Geschichte der Capoeira

Anfang des 16. Jahrhunderts war Brasilien Schauplatz eines der größten Verbrechen gegen die Meschlichkeit. Mehr als zwei Millionen Einwohner Afrikas wurden von portugiesischen Kolonialherren nach Brasilien verschleppt und versklavt. Ganze Stämme wurden unterjocht.

In den Häfen der Staaten Pernambuco, Bahia und Rio de Janeiro war für die meisten Sklaven die Reise zu Ende.  
Die brasilianische Geschichte ist voll von Episoden, in denen Sklaven gegen die entwürdigenden Umstände rebellierten, denen sie sich ausgesetzt sahen. Ein Symbol für den Widerstand war der Quilombo, eine unabhängige dorfähnliche Gemeinschaft in den dichten Wäldern, in denen sich entlaufene Sklaven versteckten, wohnten und selbst versorgten.
Einer der größten Quilombos wurde in einer Region namens Palmares errichtet. Ein afrikanischer Staat wurde dort gegründet. Mit König Ganga-Zumbi an der Spitze der Hierarchie, wird Palmares heute als eine der Wiegen des ersten Aufkommens der Capoeira betrachtet.
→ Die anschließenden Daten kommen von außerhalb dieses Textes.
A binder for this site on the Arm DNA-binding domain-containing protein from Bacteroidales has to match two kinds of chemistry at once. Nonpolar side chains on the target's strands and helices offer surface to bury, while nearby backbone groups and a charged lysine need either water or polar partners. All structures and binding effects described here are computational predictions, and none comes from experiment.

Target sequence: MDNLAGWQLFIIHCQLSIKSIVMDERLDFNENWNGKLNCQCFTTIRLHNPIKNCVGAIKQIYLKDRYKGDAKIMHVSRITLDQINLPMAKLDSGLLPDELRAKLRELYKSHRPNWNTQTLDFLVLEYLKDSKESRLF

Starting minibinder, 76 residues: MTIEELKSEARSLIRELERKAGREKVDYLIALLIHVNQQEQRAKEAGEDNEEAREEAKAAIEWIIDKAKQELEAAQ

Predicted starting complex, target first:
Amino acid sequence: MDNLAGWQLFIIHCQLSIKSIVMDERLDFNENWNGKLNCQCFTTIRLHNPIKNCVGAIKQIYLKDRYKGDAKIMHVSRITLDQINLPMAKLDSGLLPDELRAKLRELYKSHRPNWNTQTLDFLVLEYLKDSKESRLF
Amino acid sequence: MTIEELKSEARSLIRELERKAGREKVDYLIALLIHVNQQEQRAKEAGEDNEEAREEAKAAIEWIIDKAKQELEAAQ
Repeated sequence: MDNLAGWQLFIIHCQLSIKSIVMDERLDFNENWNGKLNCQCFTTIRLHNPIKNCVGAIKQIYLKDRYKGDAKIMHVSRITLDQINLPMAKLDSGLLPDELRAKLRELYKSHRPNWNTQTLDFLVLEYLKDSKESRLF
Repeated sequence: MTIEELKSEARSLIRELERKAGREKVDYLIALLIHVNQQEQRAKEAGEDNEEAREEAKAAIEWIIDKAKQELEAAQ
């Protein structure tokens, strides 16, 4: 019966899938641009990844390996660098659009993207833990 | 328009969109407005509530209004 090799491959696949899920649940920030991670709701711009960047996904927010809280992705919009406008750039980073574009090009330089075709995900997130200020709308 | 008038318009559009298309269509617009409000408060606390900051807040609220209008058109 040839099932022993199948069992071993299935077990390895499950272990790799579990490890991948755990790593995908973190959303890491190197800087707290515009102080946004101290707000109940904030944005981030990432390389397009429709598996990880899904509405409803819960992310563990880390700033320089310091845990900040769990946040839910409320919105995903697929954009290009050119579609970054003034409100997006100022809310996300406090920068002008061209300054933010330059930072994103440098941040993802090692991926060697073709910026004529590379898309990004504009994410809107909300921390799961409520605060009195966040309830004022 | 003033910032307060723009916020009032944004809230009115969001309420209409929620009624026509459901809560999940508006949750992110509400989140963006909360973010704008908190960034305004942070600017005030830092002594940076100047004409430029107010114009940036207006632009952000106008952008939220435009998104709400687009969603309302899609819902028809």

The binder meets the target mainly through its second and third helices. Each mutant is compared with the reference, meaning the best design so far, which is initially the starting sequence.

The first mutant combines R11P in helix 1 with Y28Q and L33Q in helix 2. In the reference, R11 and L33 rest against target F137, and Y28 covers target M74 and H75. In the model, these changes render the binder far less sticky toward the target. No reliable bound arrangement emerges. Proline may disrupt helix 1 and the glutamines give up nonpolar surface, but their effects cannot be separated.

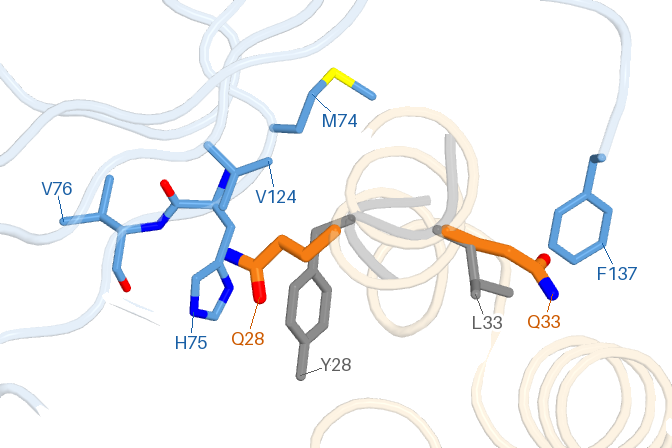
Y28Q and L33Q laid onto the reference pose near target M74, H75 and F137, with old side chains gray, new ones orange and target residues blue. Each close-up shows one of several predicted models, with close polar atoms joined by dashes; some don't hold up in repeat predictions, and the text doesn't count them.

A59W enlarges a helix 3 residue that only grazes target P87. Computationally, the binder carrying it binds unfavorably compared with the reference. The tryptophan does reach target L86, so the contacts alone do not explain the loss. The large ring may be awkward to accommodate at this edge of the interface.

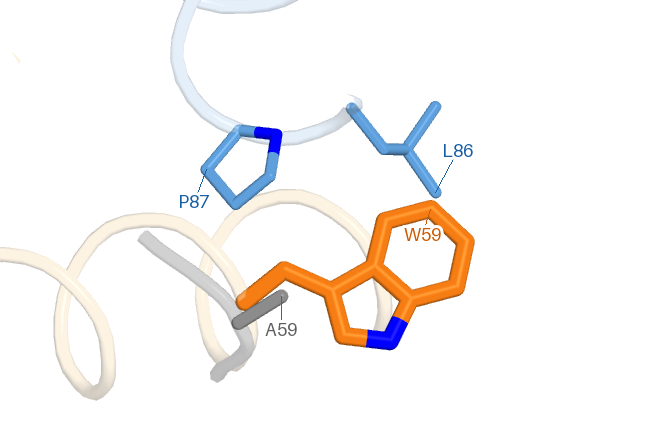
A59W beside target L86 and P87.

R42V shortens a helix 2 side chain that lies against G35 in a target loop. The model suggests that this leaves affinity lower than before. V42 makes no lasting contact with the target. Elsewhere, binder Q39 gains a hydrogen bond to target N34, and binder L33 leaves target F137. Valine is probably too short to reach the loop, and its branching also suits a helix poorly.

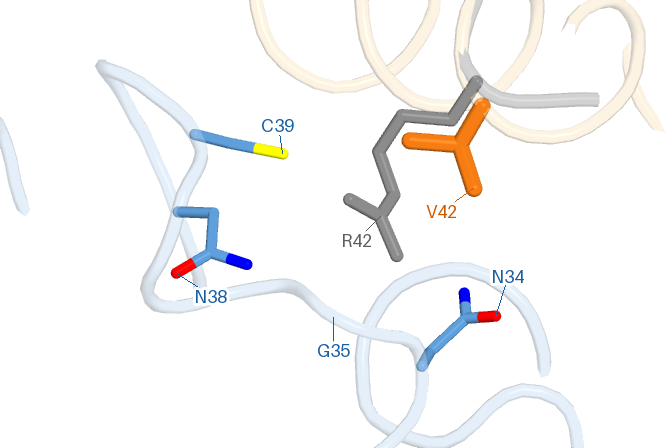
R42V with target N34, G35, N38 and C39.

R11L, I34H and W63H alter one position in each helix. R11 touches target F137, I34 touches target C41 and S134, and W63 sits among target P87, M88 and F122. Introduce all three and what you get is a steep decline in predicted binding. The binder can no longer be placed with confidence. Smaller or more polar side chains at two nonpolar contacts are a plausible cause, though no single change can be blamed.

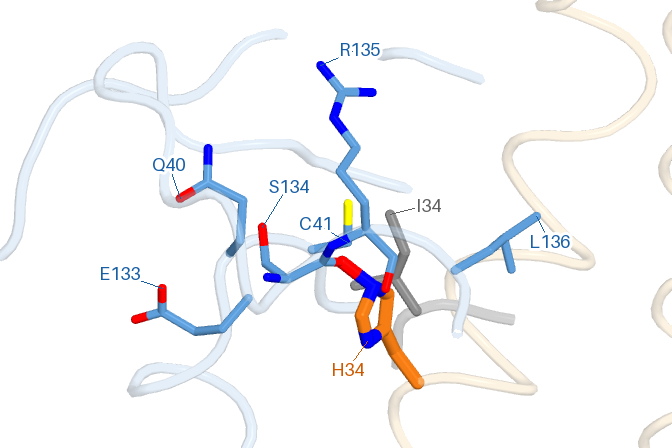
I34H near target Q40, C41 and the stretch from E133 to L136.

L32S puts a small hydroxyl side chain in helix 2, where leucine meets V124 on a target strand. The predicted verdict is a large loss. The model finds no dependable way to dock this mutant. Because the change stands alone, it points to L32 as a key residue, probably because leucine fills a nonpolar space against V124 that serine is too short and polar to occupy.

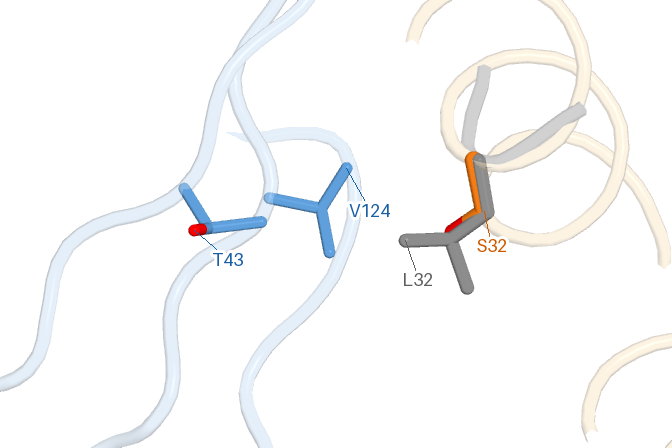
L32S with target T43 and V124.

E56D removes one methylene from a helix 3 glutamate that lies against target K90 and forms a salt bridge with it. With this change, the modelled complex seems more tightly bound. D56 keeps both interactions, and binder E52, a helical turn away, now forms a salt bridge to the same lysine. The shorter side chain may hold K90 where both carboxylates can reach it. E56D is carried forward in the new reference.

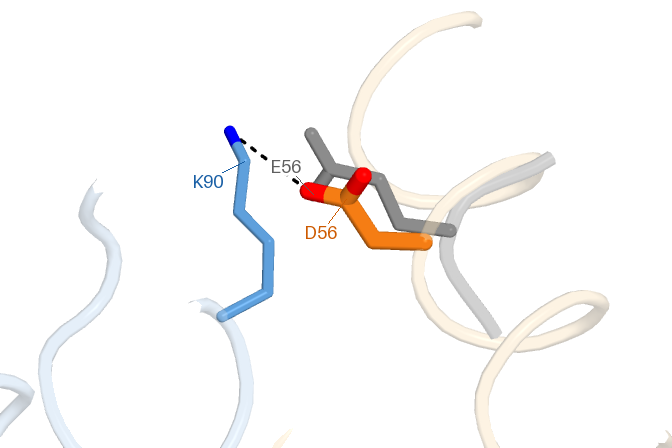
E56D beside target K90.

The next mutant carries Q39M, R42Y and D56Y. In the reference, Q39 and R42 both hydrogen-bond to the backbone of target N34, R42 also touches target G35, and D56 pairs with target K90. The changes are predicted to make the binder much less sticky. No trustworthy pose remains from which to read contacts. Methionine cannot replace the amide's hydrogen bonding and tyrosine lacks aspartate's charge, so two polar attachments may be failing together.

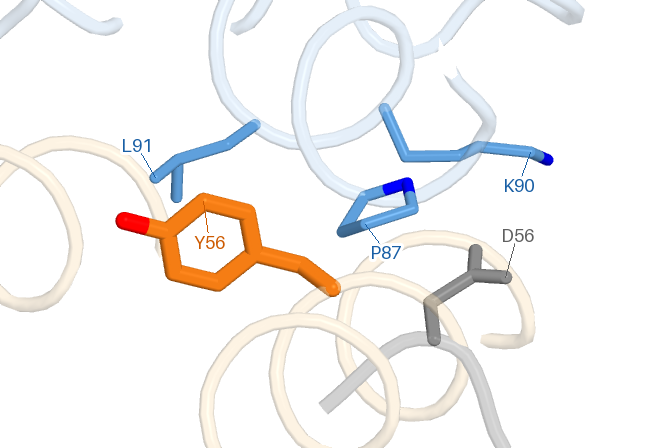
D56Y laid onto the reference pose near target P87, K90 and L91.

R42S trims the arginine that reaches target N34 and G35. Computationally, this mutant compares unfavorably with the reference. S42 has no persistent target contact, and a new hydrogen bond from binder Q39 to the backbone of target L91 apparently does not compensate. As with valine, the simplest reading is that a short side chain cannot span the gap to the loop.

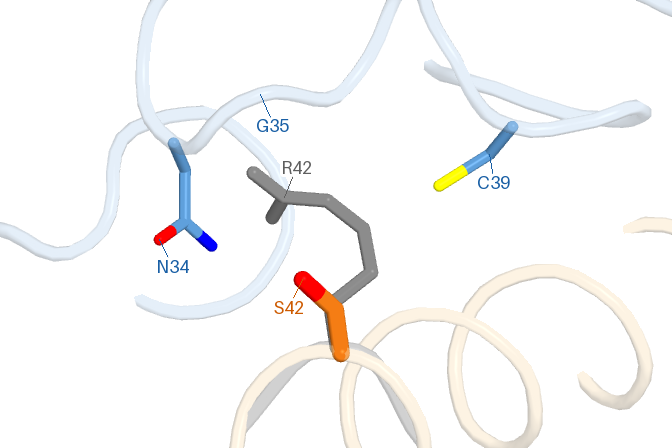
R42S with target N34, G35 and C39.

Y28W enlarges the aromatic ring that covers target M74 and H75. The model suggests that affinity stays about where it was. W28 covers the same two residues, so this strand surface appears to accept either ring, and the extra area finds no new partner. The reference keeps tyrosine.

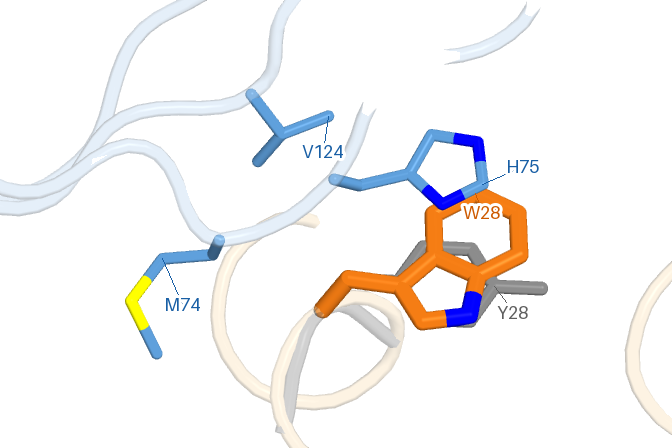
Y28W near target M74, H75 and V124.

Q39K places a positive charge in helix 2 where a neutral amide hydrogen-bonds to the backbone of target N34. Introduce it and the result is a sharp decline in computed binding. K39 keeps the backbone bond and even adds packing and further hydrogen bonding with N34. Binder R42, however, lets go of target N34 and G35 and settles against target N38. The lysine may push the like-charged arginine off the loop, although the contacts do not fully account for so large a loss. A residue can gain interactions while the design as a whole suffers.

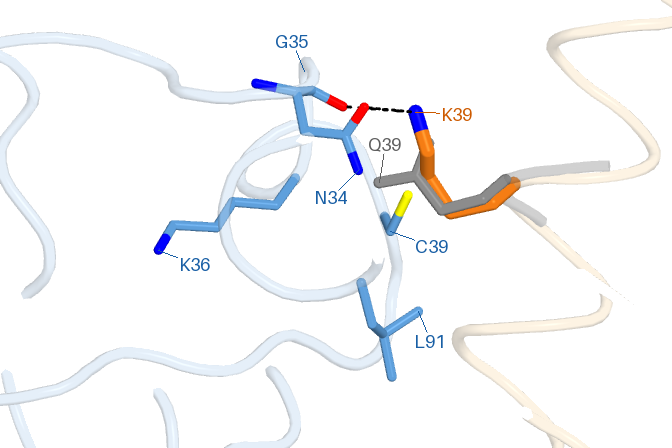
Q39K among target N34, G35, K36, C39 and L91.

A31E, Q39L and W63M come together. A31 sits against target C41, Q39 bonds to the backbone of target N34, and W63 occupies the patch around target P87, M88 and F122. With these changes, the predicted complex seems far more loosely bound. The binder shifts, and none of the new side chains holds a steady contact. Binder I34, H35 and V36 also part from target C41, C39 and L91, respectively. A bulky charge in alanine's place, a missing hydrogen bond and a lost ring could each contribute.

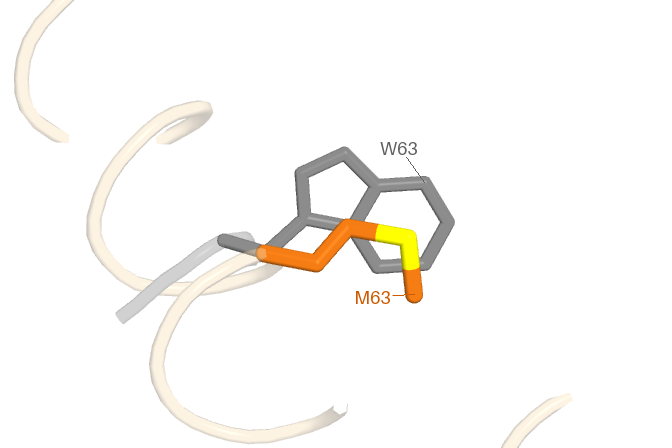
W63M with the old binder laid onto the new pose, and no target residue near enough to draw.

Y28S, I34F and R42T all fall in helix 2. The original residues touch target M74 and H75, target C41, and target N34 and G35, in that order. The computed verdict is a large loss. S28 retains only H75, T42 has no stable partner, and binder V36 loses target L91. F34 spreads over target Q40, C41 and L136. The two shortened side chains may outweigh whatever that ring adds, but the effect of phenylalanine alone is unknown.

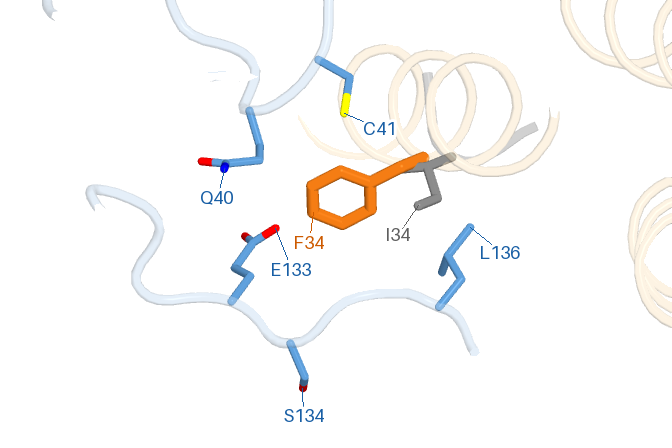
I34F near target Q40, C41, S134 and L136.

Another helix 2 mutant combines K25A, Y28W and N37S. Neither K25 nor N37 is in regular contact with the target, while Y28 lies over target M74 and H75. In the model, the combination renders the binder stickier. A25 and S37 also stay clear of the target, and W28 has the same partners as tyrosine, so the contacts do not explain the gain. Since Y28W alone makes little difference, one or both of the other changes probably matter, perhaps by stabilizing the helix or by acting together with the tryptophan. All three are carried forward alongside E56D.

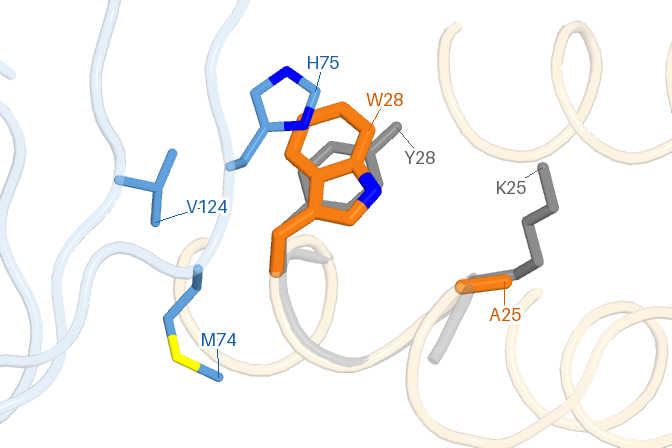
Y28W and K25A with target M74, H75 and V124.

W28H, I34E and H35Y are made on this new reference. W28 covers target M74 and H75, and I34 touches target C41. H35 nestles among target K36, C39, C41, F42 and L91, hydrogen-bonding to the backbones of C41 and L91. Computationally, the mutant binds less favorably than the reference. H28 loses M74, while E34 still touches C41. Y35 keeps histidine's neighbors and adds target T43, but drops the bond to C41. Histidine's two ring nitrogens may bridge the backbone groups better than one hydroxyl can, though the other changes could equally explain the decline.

Ausgebaut zu einer Verteidigungsform, wurde die Capoeira den Sklaven von jenen beigebracht, die im Quliombo gelebt hatten, aber wieder aufgegriffen wurden und daher auf die Zuckerrohrplantagen zurückkehrten.
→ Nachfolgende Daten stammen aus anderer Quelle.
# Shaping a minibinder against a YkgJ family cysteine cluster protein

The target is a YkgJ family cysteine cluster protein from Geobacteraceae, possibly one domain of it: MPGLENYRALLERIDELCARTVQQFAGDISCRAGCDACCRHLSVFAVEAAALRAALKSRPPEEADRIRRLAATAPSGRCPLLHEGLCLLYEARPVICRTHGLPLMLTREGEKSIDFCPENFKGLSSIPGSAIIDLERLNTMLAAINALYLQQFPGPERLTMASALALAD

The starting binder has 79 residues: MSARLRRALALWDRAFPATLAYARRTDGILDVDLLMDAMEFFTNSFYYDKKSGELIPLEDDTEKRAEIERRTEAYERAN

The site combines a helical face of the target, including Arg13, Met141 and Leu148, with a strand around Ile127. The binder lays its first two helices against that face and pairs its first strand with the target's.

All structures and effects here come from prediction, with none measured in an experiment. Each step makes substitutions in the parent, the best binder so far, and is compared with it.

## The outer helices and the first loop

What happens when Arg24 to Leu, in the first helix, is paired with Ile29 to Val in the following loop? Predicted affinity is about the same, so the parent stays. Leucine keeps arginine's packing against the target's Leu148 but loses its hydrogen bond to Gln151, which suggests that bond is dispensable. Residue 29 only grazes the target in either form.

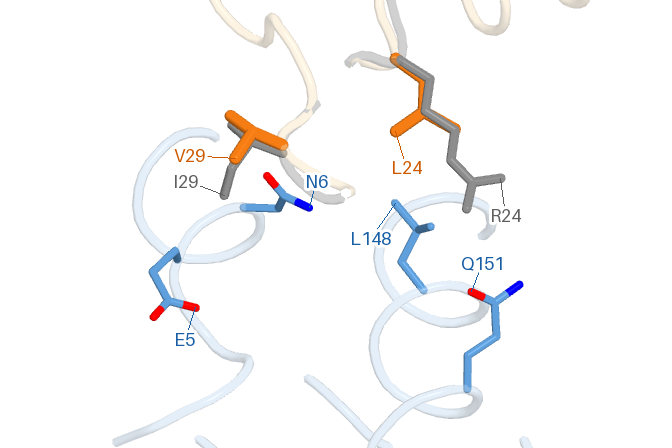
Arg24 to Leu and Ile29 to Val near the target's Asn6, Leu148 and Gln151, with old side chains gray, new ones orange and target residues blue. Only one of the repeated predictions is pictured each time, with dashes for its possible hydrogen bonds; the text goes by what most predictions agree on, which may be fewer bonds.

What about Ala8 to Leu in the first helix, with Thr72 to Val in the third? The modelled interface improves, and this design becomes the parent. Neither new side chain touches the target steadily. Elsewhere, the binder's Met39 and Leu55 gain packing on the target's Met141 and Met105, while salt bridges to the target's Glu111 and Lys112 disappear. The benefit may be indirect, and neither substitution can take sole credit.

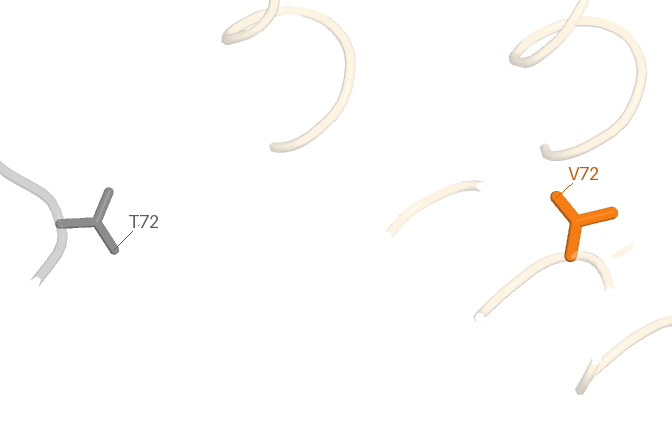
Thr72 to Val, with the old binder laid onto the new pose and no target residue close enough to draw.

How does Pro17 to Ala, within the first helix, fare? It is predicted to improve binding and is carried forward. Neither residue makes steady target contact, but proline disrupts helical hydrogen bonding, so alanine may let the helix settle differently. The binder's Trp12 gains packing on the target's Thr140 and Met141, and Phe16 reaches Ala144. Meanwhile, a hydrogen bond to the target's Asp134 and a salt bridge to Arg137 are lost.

Um keinen Verdacht zu erregen, wurde zu den kämpferischen Elementen afrikanische Musik und Gesang mitaufgenommen, damit es wie ein Tanzritual erschien.
Auf diese Weise, genau wie im Canomblé, konnte sich die Capoeira als Verteidigungsform entwickeln. Über Jahrzehnte war die Capoeira in Brasilien verboten. Ihre freie Ausübung wurde erst in den 1930er Jahren gestattet, nachdem eine Richtung der Capoeira (die sogenannte „Regional“) dem damaligen Präsidenten Getúlio Vargas vorgeführt wurde.
Heutzutage ist die Capoeira in diese zwei Richtungen gesplittet: Auf der einen Seite gibt es die ältere Angola, auf der anderen Seite die Regional.